GSG
気がついたらそこは病院だった。
「大丈夫…?」
優しそうなお医者さんが話しかけてくれた。
「…」
声が出ない。私はベッドの近くのテーブルにあった紙とペンを勝手に使って、こう書いた。
<大丈夫です。ありがとうございます!…でも先生、声がでない…>
診断の結果、ストレスとショックによる、"失声症"であることが判明した。
今だに治っていない私は破ってしまった約束とひかりの姿を思い出す度に自ら自傷行為をしてしまうようになり、手首に包帯を巻いたまま再び病院ベッドで暮らすようになった。
ひかりの死因は自殺による大量出血とされた。転んでしまったあの場所の血痕も綺麗になくなっているという…。私は、どうしても納得がいかなかった。

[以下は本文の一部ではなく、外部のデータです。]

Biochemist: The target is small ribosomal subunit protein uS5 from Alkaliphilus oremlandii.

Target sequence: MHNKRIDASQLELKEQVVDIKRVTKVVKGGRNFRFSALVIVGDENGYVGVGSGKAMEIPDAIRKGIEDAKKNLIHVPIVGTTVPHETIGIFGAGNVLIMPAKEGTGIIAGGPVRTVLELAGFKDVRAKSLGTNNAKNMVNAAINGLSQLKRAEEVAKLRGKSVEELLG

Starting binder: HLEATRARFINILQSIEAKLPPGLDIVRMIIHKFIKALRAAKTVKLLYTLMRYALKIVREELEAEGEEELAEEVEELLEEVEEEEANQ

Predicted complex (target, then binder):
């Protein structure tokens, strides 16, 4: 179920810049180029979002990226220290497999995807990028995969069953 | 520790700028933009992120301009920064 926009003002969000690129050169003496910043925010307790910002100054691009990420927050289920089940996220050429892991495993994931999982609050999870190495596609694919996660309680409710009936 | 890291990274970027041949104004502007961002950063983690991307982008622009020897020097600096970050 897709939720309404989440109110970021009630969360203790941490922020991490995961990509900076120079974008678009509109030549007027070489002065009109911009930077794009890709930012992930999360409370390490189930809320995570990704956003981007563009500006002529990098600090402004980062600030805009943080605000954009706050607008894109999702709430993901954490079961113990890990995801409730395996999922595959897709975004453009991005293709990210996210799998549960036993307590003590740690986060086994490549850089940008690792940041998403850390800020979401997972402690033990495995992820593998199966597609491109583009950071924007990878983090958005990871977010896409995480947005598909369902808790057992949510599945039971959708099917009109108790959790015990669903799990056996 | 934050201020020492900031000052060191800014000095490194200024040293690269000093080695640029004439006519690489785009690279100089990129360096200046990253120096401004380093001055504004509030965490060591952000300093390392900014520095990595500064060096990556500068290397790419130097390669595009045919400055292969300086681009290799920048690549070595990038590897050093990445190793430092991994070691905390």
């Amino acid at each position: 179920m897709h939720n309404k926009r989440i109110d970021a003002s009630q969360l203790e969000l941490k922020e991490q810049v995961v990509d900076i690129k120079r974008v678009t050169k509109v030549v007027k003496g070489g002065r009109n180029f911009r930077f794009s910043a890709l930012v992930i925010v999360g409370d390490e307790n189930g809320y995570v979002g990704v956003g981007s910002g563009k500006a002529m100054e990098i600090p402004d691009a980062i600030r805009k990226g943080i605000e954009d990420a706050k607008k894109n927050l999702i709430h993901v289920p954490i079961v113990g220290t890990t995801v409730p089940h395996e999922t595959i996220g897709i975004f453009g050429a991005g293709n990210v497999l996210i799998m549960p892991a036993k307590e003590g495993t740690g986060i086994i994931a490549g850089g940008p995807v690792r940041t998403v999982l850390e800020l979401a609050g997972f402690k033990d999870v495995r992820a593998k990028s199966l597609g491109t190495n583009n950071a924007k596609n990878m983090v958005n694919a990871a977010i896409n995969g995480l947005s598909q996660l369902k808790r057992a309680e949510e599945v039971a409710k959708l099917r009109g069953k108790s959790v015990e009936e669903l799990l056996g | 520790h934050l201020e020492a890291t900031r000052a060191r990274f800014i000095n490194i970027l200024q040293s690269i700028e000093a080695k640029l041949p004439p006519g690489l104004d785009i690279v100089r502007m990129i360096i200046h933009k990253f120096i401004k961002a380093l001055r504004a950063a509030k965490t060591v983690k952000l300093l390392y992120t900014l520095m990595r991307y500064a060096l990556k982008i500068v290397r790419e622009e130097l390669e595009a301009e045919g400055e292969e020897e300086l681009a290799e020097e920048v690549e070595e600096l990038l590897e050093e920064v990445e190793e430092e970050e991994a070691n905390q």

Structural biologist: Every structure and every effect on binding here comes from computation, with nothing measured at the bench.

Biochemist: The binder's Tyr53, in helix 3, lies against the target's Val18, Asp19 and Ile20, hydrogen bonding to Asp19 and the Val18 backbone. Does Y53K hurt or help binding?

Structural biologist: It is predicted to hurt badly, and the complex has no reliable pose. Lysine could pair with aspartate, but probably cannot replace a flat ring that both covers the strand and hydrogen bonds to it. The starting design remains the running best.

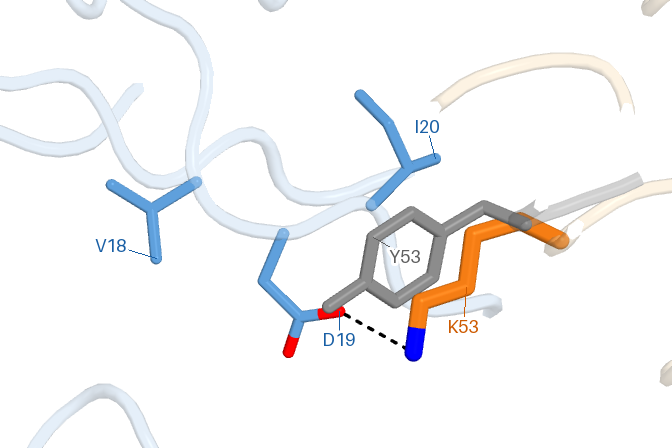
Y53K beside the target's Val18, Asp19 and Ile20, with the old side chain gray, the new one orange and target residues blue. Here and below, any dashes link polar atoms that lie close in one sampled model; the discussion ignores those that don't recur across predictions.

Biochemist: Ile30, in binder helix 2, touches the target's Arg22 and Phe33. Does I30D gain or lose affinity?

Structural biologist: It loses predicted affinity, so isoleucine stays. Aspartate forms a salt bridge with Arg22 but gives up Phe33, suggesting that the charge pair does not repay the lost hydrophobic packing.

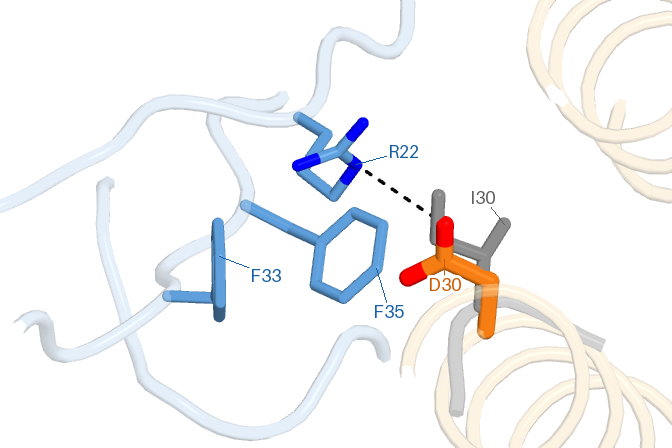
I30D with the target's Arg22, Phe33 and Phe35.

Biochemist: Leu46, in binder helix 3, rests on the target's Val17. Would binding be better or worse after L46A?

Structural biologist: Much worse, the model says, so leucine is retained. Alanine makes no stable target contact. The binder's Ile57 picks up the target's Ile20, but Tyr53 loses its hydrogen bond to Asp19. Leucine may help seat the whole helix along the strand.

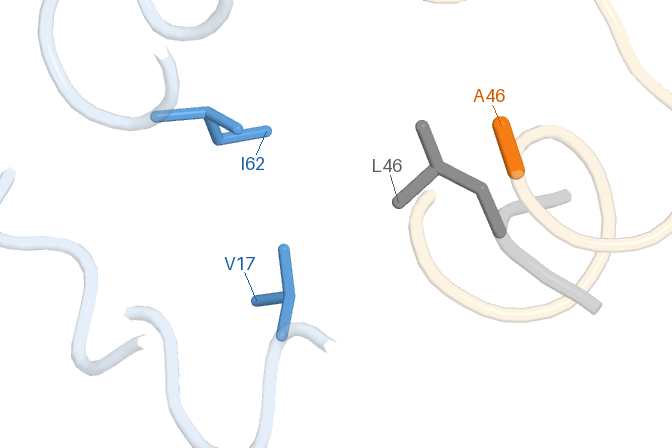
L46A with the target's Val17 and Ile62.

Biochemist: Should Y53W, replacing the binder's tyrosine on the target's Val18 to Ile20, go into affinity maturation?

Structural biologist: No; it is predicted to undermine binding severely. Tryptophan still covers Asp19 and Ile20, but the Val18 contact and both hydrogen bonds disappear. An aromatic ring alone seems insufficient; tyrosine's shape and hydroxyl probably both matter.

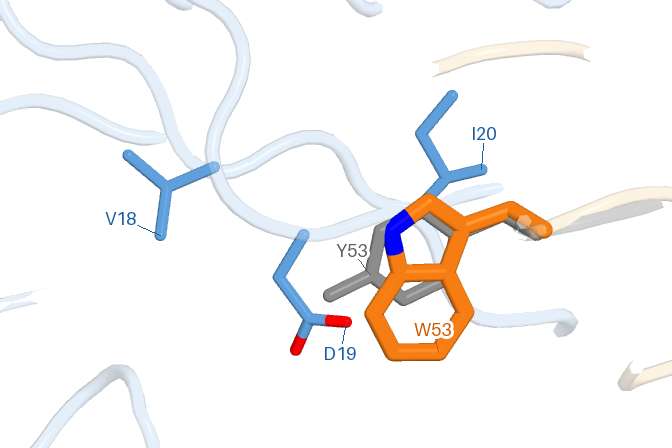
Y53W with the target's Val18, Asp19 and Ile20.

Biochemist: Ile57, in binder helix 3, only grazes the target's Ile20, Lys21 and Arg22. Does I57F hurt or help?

<ひかりは自殺なんてしようと思うような子じゃないよ…。いつもみんなからちやほやされて人気者で…。そんなひかりが…自殺…自殺…。真実を知らせなくていいの?!自殺なんかじゃないよ!!幽霊のせいなのに…どうして…>
涙ぐむ私は、そんな独り言を書いた紙をぐしゃぐしゃにしてごみ箱に投げ入れた。
あ…これ、そういえばひかりのピンク色のシャーペンと同じだ…。ひかり1番のお気に入りで、いつも使ってたっけな。